### Task description
Only the number is needed: how many lines of the entries below contain the word "EVQLVESGGGLVQTGDSLRLSCAASGSSFSLNSLAWFRQAPGKQRELVARVHPNGYARYADFAKVRFTISRDTAKQTVYLQMSSLRPEDTAVYYCAVIRSPNVYWGQGTQVTVSS".

### Information provided
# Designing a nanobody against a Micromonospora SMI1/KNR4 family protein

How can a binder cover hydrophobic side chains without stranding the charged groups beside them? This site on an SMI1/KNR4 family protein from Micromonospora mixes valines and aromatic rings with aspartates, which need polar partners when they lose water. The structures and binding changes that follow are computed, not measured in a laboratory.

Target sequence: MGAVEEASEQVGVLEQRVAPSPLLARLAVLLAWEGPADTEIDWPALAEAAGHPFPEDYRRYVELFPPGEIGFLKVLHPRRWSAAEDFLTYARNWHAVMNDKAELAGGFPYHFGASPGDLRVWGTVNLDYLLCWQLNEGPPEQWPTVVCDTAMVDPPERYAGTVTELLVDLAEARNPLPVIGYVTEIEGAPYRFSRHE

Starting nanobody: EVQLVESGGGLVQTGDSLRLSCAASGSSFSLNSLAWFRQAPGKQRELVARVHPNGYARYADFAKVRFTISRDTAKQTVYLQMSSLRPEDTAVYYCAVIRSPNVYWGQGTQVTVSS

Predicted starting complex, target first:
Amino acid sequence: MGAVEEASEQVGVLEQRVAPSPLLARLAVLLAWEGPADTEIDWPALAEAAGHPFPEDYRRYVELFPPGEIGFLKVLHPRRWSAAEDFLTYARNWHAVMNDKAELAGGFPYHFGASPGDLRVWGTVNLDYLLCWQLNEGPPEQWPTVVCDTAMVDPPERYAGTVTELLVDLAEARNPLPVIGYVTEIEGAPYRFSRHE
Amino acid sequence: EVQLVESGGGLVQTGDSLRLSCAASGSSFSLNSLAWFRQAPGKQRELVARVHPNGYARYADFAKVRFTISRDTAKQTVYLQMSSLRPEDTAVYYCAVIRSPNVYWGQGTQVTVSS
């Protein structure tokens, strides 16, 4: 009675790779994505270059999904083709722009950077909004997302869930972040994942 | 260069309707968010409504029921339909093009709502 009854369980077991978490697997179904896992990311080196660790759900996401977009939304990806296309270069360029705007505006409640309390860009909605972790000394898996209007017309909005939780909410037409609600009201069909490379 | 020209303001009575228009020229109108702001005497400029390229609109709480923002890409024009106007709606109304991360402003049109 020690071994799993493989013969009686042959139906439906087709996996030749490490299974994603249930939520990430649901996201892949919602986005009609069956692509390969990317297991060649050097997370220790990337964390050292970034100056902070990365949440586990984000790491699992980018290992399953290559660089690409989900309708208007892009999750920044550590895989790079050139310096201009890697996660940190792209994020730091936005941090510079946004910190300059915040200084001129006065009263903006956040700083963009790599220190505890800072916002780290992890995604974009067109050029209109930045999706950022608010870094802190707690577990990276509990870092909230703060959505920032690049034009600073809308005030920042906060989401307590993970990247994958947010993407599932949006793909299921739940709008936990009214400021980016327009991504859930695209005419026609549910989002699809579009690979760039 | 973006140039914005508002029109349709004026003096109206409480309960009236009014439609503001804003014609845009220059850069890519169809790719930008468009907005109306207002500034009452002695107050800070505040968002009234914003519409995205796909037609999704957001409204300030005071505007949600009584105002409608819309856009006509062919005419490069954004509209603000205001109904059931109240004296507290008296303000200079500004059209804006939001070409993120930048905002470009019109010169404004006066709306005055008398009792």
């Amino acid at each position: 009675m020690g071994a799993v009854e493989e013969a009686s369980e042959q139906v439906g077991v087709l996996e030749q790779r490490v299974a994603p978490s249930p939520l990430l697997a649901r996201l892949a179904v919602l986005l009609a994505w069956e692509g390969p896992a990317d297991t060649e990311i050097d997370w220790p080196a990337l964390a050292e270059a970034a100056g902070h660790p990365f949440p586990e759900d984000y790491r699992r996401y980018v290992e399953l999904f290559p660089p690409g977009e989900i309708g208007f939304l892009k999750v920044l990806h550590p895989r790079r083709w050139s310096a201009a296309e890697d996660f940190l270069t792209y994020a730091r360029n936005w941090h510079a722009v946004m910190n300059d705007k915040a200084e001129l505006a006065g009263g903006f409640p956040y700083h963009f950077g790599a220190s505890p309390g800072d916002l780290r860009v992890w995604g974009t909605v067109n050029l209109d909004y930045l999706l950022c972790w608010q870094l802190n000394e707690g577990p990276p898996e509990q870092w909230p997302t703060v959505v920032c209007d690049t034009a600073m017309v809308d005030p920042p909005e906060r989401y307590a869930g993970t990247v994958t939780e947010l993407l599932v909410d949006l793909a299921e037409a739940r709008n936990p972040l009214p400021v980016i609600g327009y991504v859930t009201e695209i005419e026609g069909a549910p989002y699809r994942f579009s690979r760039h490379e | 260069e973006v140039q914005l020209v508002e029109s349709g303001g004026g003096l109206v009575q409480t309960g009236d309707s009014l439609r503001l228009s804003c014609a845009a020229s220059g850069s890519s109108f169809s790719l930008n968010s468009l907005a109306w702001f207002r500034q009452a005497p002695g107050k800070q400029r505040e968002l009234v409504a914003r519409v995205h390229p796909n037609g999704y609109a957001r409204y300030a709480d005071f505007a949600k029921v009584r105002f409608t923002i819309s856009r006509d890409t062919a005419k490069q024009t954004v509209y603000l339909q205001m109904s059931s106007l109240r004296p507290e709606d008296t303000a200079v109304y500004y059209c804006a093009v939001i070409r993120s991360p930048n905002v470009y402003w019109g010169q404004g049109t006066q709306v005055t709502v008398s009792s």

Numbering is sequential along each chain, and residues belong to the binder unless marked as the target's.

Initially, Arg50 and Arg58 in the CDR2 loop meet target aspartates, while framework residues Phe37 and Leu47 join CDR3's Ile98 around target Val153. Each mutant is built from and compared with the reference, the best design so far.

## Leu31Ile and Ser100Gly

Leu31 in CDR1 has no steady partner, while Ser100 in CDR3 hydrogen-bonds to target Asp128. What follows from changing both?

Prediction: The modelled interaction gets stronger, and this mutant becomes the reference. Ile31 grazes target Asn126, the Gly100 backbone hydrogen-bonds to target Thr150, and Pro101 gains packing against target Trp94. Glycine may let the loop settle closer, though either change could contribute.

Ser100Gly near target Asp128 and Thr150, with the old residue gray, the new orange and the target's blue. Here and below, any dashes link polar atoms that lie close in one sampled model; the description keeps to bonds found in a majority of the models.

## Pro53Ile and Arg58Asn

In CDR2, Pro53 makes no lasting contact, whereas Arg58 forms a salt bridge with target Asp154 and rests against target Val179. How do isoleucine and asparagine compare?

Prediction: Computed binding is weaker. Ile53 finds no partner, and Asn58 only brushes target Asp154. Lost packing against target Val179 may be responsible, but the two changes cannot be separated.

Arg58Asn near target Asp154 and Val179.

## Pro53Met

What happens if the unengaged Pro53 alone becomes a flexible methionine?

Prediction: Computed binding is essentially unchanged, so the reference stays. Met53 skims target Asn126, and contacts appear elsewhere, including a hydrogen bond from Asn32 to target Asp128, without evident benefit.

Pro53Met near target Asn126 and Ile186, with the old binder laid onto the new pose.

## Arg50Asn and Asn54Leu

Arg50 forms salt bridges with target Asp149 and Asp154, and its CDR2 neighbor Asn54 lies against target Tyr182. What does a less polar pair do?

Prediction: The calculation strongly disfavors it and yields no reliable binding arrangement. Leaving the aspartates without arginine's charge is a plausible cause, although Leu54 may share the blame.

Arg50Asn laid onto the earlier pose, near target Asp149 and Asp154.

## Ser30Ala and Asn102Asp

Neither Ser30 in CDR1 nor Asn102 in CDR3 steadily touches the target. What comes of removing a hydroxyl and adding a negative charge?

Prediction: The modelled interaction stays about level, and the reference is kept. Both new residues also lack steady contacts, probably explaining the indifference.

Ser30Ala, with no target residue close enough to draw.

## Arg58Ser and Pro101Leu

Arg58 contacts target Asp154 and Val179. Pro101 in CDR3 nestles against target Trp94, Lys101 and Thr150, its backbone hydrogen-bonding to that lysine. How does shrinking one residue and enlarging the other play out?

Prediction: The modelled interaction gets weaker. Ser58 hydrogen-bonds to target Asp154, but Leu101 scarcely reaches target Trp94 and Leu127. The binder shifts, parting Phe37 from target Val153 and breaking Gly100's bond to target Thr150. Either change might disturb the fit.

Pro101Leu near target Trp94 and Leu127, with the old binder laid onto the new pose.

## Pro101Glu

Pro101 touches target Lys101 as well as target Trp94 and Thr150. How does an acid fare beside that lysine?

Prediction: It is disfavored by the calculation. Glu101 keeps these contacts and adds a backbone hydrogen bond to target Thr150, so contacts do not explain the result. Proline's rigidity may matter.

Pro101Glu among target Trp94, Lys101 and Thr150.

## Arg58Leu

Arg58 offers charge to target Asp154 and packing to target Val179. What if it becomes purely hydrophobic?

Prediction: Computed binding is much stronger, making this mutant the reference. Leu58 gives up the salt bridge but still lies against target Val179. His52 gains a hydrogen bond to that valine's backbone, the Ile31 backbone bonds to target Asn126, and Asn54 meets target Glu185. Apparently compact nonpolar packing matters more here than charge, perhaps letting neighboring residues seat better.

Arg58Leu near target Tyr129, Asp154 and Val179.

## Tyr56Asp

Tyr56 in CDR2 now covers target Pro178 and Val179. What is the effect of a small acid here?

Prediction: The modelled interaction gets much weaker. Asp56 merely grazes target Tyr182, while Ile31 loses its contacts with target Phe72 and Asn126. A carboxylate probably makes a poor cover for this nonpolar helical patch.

### Written response
2